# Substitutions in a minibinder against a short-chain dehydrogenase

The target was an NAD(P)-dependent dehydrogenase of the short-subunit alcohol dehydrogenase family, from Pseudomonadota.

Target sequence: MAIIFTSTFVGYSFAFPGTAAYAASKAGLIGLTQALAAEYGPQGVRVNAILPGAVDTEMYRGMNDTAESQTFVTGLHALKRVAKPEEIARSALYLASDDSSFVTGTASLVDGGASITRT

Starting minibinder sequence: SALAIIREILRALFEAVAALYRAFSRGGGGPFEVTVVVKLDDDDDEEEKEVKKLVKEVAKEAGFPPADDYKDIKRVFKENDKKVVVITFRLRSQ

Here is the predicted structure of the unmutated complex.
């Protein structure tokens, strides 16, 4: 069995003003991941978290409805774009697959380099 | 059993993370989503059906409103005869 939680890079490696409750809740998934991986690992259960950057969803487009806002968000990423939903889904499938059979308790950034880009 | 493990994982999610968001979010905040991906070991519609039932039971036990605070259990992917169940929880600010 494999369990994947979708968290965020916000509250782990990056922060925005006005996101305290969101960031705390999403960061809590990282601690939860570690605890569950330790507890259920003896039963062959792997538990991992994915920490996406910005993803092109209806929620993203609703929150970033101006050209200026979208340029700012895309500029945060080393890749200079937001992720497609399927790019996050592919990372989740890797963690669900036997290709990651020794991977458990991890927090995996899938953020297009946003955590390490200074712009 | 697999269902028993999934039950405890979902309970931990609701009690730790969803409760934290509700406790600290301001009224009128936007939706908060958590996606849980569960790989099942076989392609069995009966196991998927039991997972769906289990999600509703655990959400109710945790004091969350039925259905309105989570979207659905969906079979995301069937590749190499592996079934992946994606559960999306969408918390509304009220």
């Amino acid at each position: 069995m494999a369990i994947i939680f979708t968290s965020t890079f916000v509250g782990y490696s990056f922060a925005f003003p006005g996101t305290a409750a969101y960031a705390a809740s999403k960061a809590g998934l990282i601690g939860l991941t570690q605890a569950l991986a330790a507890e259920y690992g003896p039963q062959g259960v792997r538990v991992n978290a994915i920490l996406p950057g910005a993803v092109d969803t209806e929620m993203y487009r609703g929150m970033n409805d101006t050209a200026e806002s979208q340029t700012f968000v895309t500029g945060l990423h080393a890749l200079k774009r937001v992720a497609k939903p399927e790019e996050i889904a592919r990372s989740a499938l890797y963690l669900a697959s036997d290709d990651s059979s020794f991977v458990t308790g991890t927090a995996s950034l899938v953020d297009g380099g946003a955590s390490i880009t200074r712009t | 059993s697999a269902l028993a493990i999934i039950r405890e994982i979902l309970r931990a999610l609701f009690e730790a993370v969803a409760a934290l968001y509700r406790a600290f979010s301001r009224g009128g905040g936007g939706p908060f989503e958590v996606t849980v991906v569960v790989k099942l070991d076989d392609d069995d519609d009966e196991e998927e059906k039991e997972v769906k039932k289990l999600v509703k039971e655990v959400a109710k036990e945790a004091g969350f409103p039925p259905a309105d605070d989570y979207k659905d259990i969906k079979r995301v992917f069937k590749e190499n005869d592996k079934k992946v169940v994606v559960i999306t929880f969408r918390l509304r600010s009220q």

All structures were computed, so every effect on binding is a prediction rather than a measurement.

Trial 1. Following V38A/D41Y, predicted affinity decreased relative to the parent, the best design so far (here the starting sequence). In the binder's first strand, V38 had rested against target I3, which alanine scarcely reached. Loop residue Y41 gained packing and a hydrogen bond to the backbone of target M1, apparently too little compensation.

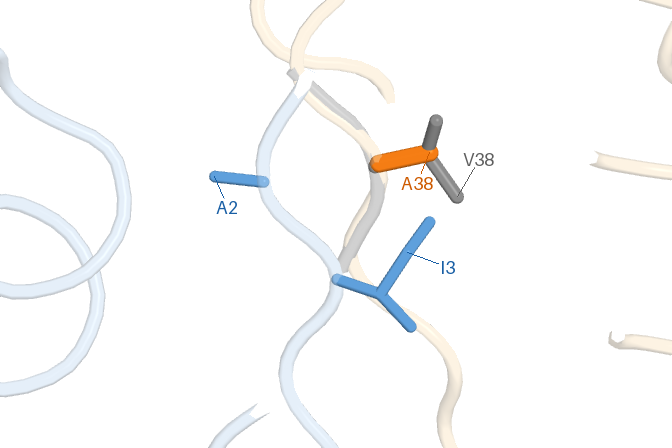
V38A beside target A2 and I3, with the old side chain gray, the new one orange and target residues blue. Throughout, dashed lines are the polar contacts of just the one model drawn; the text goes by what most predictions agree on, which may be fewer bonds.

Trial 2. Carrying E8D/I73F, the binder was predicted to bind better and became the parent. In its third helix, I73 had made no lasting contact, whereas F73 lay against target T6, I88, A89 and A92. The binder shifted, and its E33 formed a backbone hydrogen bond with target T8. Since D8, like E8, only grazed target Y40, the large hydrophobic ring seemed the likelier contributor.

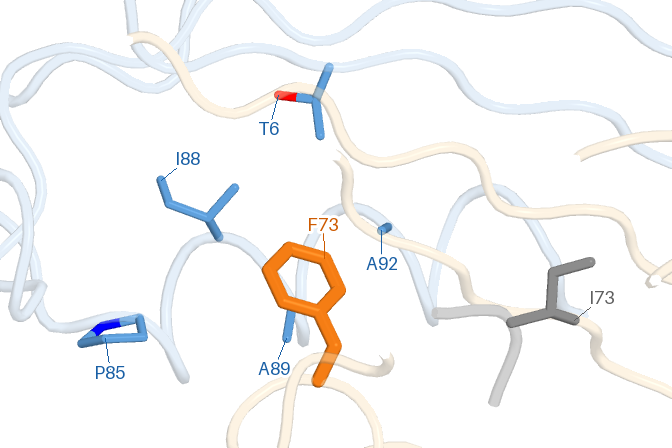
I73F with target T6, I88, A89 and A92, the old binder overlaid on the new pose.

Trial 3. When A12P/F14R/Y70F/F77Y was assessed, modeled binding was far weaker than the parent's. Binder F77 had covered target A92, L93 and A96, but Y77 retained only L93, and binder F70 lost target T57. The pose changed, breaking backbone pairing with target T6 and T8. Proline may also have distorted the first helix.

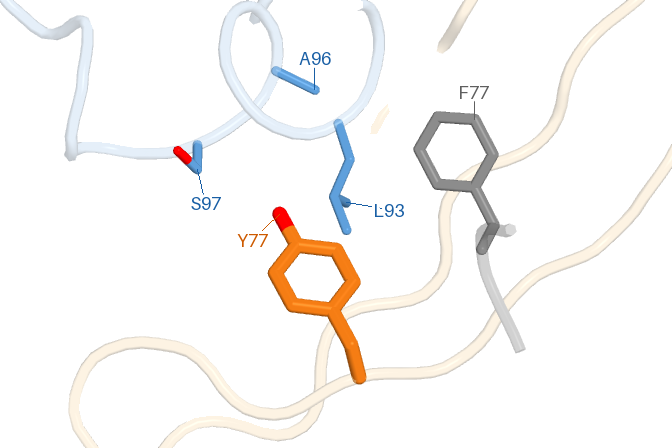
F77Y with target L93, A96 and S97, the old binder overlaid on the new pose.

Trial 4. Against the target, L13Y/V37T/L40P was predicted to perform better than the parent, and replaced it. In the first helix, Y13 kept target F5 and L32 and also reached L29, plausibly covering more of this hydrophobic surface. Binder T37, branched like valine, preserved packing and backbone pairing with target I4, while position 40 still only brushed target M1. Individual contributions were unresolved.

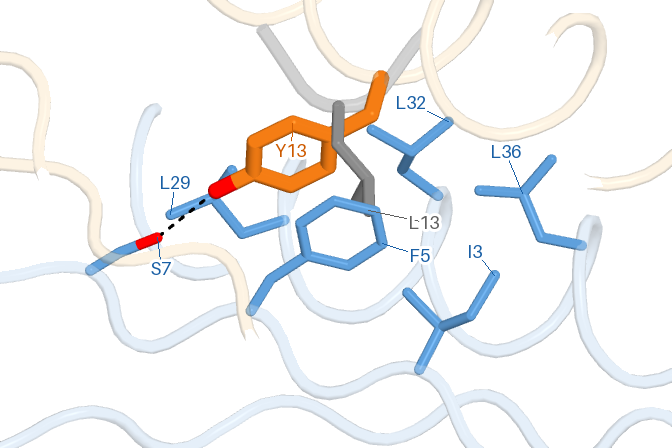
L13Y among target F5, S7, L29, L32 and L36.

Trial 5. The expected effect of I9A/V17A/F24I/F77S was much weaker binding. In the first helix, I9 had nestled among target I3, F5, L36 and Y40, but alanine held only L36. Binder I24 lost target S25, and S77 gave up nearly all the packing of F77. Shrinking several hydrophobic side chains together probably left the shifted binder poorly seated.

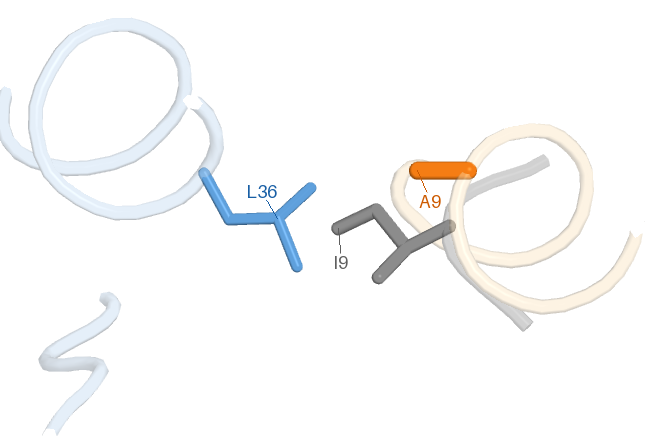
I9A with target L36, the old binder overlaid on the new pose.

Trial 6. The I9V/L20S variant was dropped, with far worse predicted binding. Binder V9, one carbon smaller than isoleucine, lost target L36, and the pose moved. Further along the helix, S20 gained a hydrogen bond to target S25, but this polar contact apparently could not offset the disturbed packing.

• [WHAT TO PRODUCE] Return, from the data above, each line in which the string "this" appears.

• [RESPONSE]
Trial 4. Against the target, L13Y/V37T/L40P was predicted to perform better than the parent, and replaced it. In the first helix, Y13 kept target F5 and L32 and also reached L29, plausibly covering more of this hydrophobic surface. Binder T37, branched like valine, preserved packing and backbone pairing with target I4, while position 40 still only brushed target M1. Individual contributions were unresolved.
Trial 6. The I9V/L20S variant was dropped, with far worse predicted binding. Binder V9, one carbon smaller than isoleucine, lost target L36, and the pose moved. Further along the helix, S20 gained a hydrogen bond to target S25, but this polar contact apparently could not offset the disturbed packing.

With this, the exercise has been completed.